If a line comes after the one containing "A: No, it greatly", leave it out; copy every line before it, and that line too, exactly as written, starting from the first line of the entries.

╭─ RECORDS PROVIDED

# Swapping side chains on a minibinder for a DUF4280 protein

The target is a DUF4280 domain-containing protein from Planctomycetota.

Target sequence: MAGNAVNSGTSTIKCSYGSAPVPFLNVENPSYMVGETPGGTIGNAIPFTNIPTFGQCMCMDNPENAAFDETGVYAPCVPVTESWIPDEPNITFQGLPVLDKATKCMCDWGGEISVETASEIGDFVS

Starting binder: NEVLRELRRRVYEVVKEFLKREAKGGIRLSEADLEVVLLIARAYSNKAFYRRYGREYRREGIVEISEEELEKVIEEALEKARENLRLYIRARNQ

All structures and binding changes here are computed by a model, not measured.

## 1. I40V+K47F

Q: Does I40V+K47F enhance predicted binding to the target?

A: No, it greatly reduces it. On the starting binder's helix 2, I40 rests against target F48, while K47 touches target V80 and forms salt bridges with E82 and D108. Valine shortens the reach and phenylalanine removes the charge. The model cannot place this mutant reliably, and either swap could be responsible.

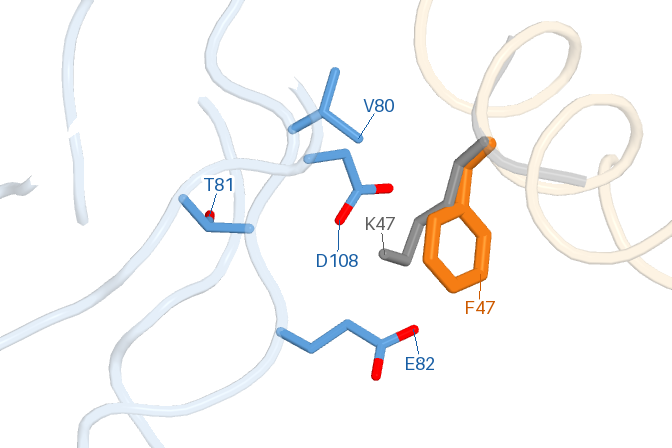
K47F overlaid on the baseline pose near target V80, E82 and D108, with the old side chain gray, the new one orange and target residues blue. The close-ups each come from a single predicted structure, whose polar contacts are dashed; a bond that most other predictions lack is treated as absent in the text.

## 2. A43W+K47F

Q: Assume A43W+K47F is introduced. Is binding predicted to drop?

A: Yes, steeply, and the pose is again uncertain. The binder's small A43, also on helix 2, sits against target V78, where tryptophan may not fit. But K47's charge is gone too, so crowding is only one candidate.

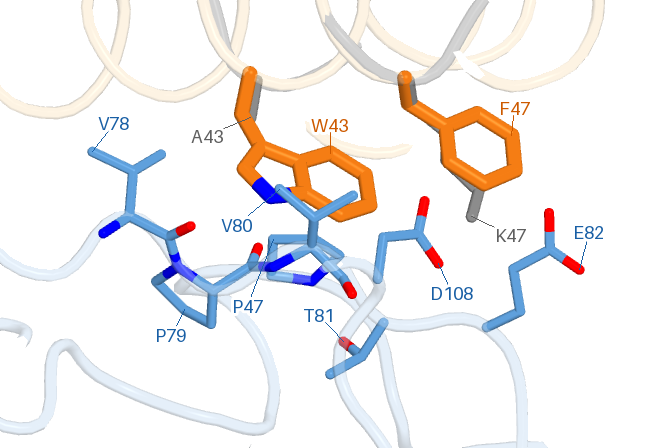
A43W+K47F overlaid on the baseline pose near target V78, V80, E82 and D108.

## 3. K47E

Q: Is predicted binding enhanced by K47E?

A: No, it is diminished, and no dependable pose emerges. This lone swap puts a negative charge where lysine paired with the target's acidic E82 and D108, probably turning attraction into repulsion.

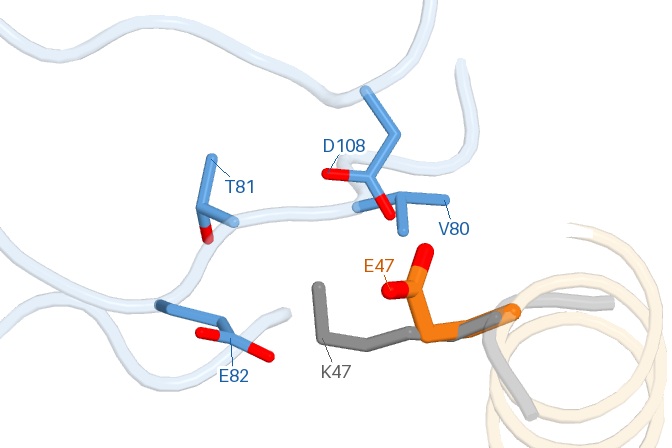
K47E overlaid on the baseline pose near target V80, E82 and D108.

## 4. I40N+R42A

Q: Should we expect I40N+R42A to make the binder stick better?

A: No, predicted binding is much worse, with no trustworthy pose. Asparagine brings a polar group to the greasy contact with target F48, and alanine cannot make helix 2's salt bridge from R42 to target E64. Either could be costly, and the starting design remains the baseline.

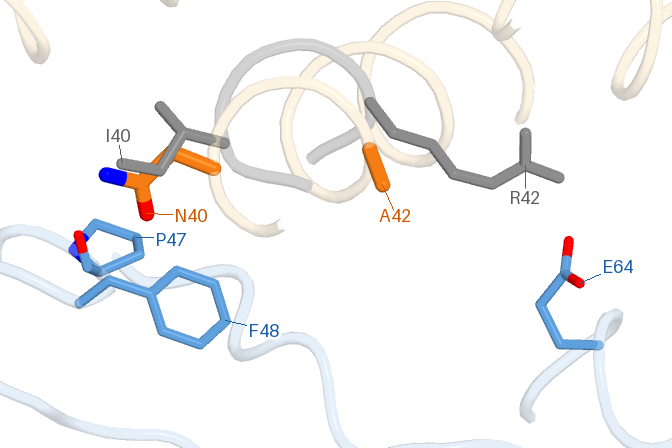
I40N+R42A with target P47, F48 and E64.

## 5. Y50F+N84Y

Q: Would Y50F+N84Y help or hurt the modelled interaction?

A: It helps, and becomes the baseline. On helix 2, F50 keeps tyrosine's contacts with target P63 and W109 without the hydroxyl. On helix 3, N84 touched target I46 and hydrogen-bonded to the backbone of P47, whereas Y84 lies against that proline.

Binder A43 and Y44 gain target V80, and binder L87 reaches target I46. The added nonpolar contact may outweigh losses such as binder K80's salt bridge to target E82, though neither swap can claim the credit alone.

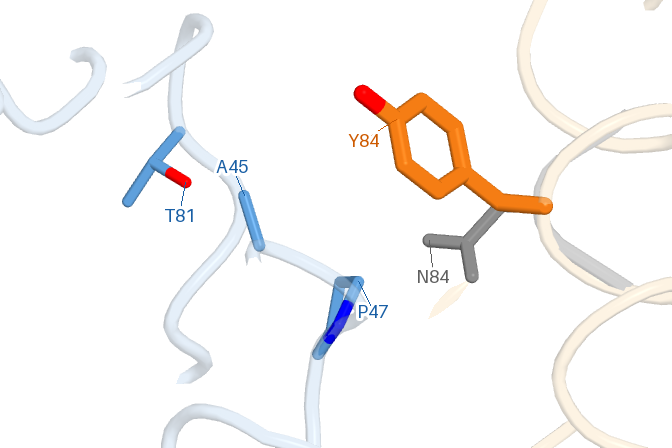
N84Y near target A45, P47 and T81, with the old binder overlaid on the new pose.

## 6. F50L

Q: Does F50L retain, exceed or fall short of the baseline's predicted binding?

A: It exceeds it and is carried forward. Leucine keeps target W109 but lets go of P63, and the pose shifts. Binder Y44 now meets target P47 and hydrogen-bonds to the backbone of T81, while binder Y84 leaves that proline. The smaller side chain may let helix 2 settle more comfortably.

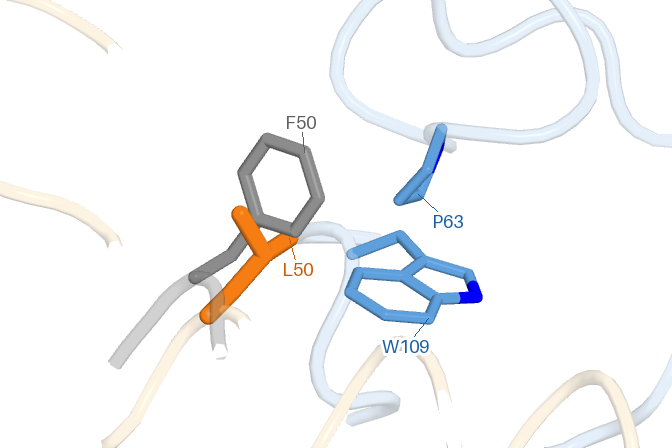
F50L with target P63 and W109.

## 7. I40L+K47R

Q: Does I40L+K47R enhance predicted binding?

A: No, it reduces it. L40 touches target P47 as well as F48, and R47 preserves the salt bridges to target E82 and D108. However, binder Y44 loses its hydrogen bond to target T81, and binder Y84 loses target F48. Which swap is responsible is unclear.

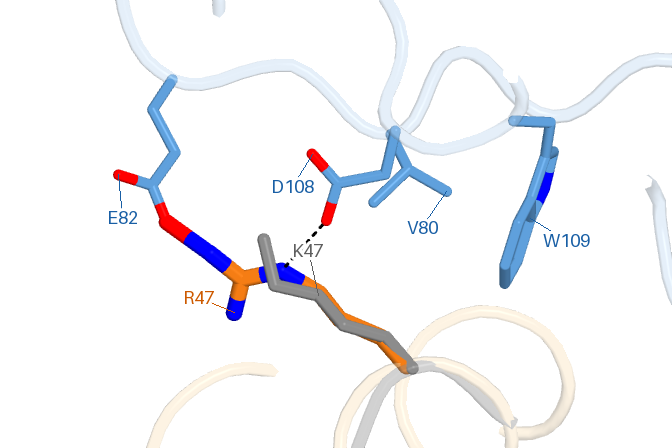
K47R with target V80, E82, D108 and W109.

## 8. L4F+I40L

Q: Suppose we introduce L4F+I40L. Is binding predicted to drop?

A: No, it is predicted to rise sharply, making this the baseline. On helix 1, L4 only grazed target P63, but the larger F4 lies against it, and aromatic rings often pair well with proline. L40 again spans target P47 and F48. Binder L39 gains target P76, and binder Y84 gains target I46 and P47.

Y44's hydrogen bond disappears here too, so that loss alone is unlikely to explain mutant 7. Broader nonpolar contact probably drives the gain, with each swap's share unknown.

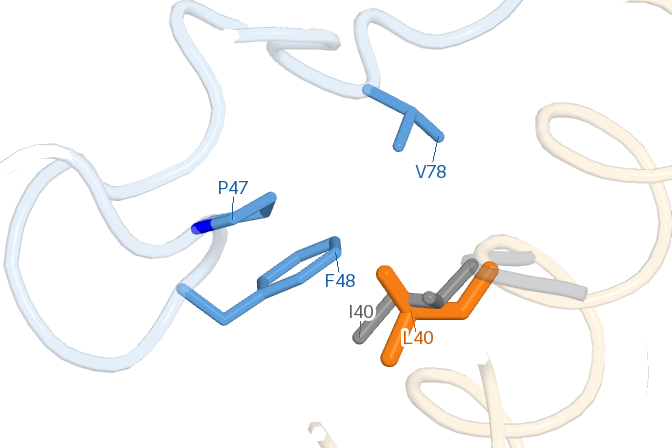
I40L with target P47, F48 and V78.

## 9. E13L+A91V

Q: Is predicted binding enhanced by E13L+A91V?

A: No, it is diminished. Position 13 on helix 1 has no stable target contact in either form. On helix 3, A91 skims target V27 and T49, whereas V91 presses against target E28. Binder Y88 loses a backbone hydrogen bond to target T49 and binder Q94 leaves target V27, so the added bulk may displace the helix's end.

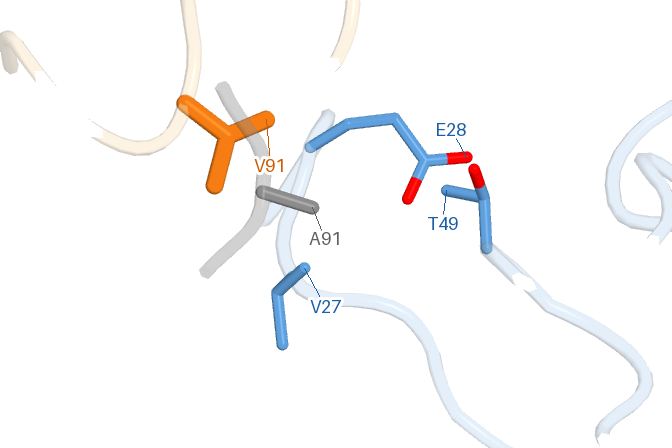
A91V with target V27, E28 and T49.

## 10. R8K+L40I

╰─

*EXPECTED OUTPUT:*
# Swapping side chains on a minibinder for a DUF4280 protein

The target is a DUF4280 domain-containing protein from Planctomycetota.

Target sequence: MAGNAVNSGTSTIKCSYGSAPVPFLNVENPSYMVGETPGGTIGNAIPFTNIPTFGQCMCMDNPENAAFDETGVYAPCVPVTESWIPDEPNITFQGLPVLDKATKCMCDWGGEISVETASEIGDFVS

Starting binder: NEVLRELRRRVYEVVKEFLKREAKGGIRLSEADLEVVLLIARAYSNKAFYRRYGREYRREGIVEISEEELEKVIEEALEKARENLRLYIRARNQ

All structures and binding changes here are computed by a model, not measured.

## 1. I40V+K47F

Q: Does I40V+K47F enhance predicted binding to the target?

A: No, it greatly reduces it. On the starting binder's helix 2, I40 rests against target F48, while K47 touches target V80 and forms salt bridges with E82 and D108. Valine shortens the reach and phenylalanine removes the charge. The model cannot place this mutant reliably, and either swap could be responsible.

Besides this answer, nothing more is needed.